- _Problem description_:
Below are entries; work out how many of their lines include the string "bonds", and reply with the number only.
(Dataset records Opens)
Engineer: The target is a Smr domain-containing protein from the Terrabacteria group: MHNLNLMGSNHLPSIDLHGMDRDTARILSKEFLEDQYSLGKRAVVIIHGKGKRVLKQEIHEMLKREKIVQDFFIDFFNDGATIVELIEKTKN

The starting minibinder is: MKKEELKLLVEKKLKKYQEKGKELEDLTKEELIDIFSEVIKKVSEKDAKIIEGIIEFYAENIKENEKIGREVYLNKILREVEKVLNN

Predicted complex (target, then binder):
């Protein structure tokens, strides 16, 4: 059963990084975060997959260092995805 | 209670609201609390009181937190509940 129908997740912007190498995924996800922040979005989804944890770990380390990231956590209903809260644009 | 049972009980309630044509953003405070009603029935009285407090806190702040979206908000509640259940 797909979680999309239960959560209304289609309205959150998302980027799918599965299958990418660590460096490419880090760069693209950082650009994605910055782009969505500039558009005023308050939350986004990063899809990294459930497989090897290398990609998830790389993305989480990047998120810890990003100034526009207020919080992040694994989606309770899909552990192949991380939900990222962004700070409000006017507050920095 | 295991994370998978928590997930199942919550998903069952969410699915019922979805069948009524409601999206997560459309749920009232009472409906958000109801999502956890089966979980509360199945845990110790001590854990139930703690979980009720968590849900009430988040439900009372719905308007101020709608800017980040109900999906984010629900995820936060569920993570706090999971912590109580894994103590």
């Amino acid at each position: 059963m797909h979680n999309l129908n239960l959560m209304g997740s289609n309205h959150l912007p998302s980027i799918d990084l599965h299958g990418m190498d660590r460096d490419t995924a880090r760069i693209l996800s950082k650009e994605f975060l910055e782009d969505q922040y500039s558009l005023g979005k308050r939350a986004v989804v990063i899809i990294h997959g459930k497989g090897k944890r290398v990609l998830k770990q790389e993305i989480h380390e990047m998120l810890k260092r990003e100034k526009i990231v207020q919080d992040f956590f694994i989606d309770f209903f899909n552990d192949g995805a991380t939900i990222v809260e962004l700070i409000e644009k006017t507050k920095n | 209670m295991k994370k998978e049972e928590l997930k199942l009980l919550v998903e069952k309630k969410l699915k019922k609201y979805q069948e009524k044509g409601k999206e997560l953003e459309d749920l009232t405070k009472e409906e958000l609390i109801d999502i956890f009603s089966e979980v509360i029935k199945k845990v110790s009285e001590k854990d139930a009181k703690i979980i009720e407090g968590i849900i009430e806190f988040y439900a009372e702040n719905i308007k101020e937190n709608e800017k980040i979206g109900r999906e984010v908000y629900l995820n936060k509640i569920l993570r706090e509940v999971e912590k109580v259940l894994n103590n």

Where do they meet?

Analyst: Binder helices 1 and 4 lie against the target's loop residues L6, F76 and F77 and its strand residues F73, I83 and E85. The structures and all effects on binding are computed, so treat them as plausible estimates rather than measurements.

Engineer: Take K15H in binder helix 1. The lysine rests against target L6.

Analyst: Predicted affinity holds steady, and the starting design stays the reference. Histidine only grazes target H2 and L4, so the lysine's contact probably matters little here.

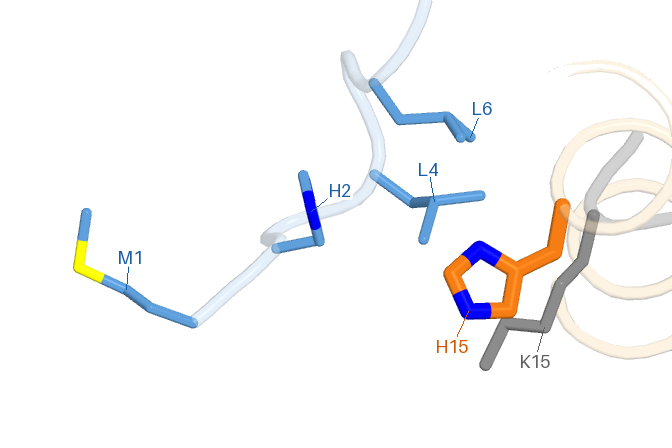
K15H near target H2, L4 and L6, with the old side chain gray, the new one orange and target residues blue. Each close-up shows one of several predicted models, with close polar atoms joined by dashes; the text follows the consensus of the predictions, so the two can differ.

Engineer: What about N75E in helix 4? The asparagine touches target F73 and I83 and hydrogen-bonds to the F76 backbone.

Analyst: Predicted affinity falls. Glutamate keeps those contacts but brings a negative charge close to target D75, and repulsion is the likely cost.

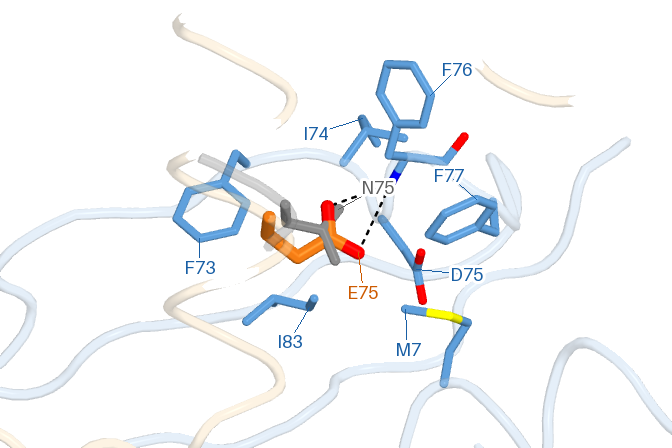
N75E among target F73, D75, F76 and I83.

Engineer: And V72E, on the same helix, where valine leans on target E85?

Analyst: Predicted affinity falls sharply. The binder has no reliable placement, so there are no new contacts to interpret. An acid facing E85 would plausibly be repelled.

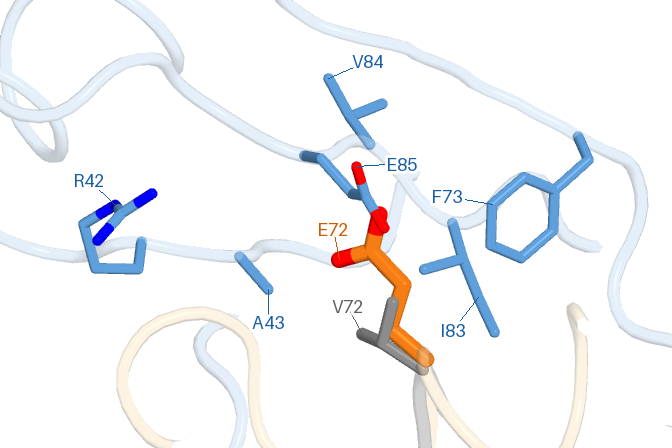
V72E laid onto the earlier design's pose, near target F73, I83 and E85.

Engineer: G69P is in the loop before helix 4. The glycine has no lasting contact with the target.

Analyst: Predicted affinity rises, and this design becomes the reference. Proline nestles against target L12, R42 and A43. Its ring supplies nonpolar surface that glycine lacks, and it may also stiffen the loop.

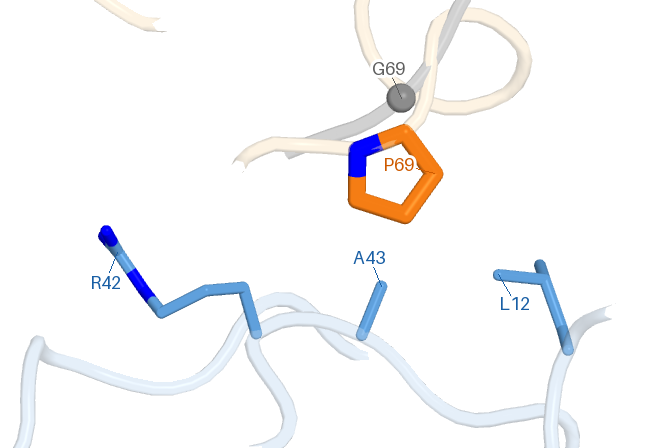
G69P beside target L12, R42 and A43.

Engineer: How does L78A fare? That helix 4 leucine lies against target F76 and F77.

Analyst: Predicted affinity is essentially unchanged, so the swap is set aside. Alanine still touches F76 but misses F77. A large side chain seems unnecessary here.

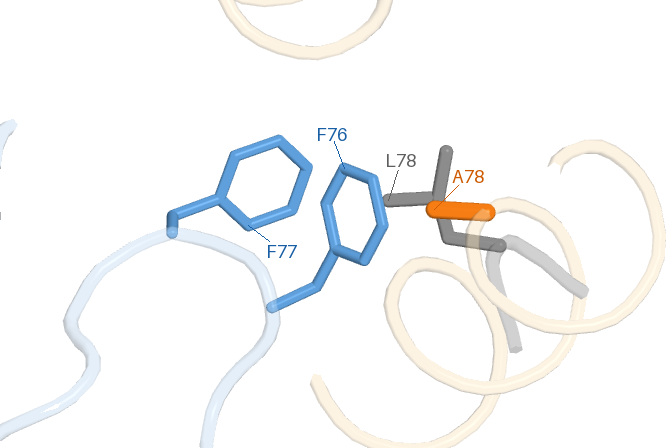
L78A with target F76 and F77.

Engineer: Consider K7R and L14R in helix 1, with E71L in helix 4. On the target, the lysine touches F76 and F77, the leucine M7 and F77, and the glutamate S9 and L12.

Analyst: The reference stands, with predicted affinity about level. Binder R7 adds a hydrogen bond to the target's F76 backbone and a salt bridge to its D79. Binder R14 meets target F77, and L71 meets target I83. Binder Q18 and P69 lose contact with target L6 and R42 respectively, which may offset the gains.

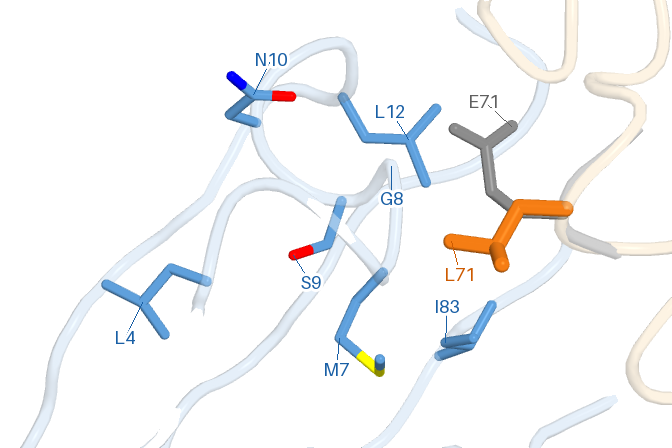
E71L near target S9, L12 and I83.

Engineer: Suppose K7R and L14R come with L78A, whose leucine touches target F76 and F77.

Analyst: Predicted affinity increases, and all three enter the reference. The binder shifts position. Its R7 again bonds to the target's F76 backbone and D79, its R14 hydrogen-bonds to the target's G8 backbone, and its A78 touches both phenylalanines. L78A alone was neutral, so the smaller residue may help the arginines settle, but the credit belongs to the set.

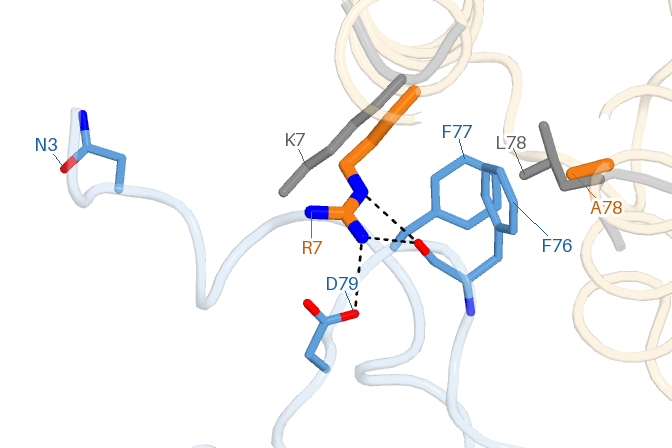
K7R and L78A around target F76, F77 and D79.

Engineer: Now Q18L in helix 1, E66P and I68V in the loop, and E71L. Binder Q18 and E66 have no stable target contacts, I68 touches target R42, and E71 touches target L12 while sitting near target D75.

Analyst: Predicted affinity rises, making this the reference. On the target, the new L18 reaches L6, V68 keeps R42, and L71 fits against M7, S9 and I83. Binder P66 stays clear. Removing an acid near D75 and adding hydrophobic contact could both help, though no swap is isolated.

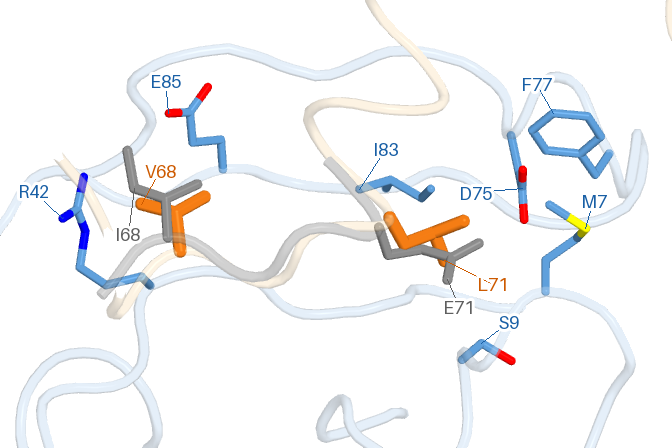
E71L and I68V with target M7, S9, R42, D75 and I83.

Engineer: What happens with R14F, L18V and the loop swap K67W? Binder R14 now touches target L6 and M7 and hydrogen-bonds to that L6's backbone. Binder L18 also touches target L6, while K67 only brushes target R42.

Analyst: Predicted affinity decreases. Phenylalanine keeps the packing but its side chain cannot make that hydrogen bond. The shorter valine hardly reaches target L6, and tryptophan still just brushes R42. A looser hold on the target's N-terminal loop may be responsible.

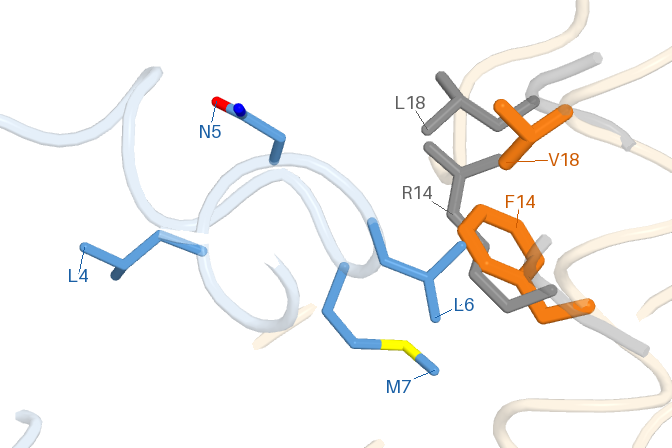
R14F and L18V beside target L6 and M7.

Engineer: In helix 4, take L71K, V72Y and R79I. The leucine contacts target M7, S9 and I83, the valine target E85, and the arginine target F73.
(Dataset records Closes)
- _Exercise solution_:
3